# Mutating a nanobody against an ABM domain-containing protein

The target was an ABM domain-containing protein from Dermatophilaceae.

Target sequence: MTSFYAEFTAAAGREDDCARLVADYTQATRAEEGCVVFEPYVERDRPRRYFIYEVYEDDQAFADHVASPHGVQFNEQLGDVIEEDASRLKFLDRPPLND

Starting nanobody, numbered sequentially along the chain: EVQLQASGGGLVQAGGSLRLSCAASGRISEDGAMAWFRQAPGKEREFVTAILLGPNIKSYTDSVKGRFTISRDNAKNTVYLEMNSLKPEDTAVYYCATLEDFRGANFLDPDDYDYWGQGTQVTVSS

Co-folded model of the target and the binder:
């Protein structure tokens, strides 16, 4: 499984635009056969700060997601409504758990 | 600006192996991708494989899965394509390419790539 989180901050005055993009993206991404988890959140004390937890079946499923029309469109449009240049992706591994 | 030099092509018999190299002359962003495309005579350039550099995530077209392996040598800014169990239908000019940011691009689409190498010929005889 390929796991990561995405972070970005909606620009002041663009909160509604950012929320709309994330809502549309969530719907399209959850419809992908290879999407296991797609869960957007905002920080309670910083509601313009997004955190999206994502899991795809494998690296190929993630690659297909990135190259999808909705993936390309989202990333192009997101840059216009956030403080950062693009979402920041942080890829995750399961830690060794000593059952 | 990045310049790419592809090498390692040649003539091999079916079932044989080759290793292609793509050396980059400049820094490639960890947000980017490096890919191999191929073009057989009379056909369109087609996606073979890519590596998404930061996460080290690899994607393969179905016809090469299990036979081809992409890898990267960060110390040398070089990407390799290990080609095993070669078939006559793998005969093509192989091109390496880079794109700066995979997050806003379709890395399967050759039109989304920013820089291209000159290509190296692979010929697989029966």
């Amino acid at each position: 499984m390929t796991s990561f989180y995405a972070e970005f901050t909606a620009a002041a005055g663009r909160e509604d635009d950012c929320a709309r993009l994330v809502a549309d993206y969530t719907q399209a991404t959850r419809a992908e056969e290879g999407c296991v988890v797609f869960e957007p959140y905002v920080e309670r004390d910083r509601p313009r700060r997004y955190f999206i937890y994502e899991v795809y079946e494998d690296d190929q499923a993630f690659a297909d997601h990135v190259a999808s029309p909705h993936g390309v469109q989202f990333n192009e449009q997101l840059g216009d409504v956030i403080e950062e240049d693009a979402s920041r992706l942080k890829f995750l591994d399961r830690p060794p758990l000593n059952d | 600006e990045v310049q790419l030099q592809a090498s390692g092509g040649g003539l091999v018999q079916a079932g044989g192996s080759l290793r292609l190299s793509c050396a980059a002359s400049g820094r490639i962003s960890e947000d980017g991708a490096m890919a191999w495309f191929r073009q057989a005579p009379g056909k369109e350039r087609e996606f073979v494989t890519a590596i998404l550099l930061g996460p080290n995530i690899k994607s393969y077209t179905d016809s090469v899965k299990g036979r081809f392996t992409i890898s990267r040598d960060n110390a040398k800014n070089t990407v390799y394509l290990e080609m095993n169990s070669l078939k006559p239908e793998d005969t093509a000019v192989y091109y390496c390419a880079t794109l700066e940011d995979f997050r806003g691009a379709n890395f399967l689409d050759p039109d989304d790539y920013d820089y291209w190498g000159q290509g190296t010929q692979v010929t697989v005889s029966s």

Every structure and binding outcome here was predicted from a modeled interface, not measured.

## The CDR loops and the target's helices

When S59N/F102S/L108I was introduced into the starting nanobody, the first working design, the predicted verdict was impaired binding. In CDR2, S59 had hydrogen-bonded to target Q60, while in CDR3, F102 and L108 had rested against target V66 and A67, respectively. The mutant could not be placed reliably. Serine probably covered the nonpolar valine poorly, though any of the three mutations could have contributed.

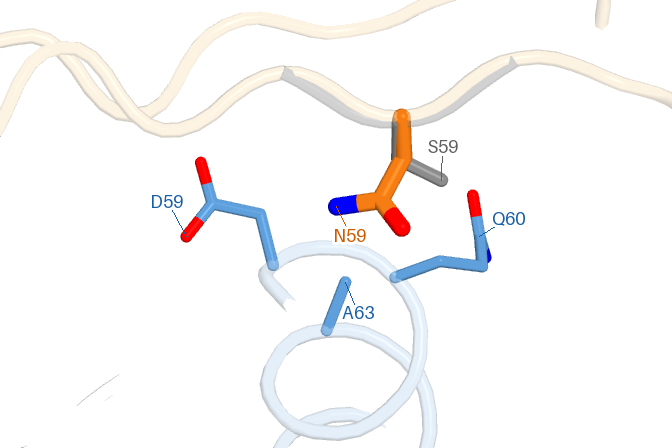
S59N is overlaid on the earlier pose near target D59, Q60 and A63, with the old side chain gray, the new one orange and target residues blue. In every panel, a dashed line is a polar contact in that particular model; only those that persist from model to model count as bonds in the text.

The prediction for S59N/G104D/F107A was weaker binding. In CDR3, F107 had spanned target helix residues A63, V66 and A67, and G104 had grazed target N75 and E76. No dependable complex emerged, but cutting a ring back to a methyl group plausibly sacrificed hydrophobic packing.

============

Goal of the exercise:
Copy out the data verbatim, with no pictures.

Output of the task:
# Mutating a nanobody against an ABM domain-containing protein

The target was an ABM domain-containing protein from Dermatophilaceae.

Target sequence: MTSFYAEFTAAAGREDDCARLVADYTQATRAEEGCVVFEPYVERDRPRRYFIYEVYEDDQAFADHVASPHGVQFNEQLGDVIEEDASRLKFLDRPPLND

Starting nanobody, numbered sequentially along the chain: EVQLQASGGGLVQAGGSLRLSCAASGRISEDGAMAWFRQAPGKEREFVTAILLGPNIKSYTDSVKGRFTISRDNAKNTVYLEMNSLKPEDTAVYYCATLEDFRGANFLDPDDYDYWGQGTQVTVSS

Co-folded model of the target and the binder:
């Protein structure tokens, strides 16, 4: 499984635009056969700060997601409504758990 | 600006192996991708494989899965394509390419790539 989180901050005055993009993206991404988890959140004390937890079946499923029309469109449009240049992706591994 | 030099092509018999190299002359962003495309005579350039550099995530077209392996040598800014169990239908000019940011691009689409190498010929005889 390929796991990561995405972070970005909606620009002041663009909160509604950012929320709309994330809502549309969530719907399209959850419809992908290879999407296991797609869960957007905002920080309670910083509601313009997004955190999206994502899991795809494998690296190929993630690659297909990135190259999808909705993936390309989202990333192009997101840059216009956030403080950062693009979402920041942080890829995750399961830690060794000593059952 | 990045310049790419592809090498390692040649003539091999079916079932044989080759290793292609793509050396980059400049820094490639960890947000980017490096890919191999191929073009057989009379056909369109087609996606073979890519590596998404930061996460080290690899994607393969179905016809090469299990036979081809992409890898990267960060110390040398070089990407390799290990080609095993070669078939006559793998005969093509192989091109390496880079794109700066995979997050806003379709890395399967050759039109989304920013820089291209000159290509190296692979010929697989029966």
């Amino acid at each position: 499984m390929t796991s990561f989180y995405a972070e970005f901050t909606a620009a002041a005055g663009r909160e509604d635009d950012c929320a709309r993009l994330v809502a549309d993206y969530t719907q399209a991404t959850r419809a992908e056969e290879g999407c296991v988890v797609f869960e957007p959140y905002v920080e309670r004390d910083r509601p313009r700060r997004y955190f999206i937890y994502e899991v795809y079946e494998d690296d190929q499923a993630f690659a297909d997601h990135v190259a999808s029309p909705h993936g390309v469109q989202f990333n192009e449009q997101l840059g216009d409504v956030i403080e950062e240049d693009a979402s920041r992706l942080k890829f995750l591994d399961r830690p060794p758990l000593n059952d | 600006e990045v310049q790419l030099q592809a090498s390692g092509g040649g003539l091999v018999q079916a079932g044989g192996s080759l290793r292609l190299s793509c050396a980059a002359s400049g820094r490639i962003s960890e947000d980017g991708a490096m890919a191999w495309f191929r073009q057989a005579p009379g056909k369109e350039r087609e996606f073979v494989t890519a590596i998404l550099l930061g996460p080290n995530i690899k994607s393969y077209t179905d016809s090469v899965k299990g036979r081809f392996t992409i890898s990267r040598d960060n110390a040398k800014n070089t990407v390799y394509l290990e080609m095993n169990s070669l078939k006559p239908e793998d005969t093509a000019v192989y091109y390496c390419a880079t794109l700066e940011d995979f997050r806003g691009a379709n890395f399967l689409d050759p039109d989304d790539y920013d820089y291209w190498g000159q290509g190296t010929q692979v010929t697989v005889s029966s």

Every structure and binding outcome here was predicted from a modeled interface, not measured.

## The CDR loops and the target's helices

When S59N/F102S/L108I was introduced into the starting nanobody, the first working design, the predicted verdict was impaired binding. In CDR2, S59 had hydrogen-bonded to target Q60, while in CDR3, F102 and L108 had rested against target V66 and A67, respectively. The mutant could not be placed reliably. Serine probably covered the nonpolar valine poorly, though any of the three mutations could have contributed.

S59N is overlaid on the earlier pose near target D59, Q60 and A63, with the old side chain gray, the new one orange and target residues blue. In every panel, a dashed line is a polar contact in that particular model; only those that persist from model to model count as bonds in the text.

The prediction for S59N/G104D/F107A was weaker binding. In CDR3, F107 had spanned target helix residues A63, V66 and A67, and G104 had grazed target N75 and E76. No dependable complex emerged, but cutting a ring back to a methyl group plausibly sacrificed hydrophobic packing.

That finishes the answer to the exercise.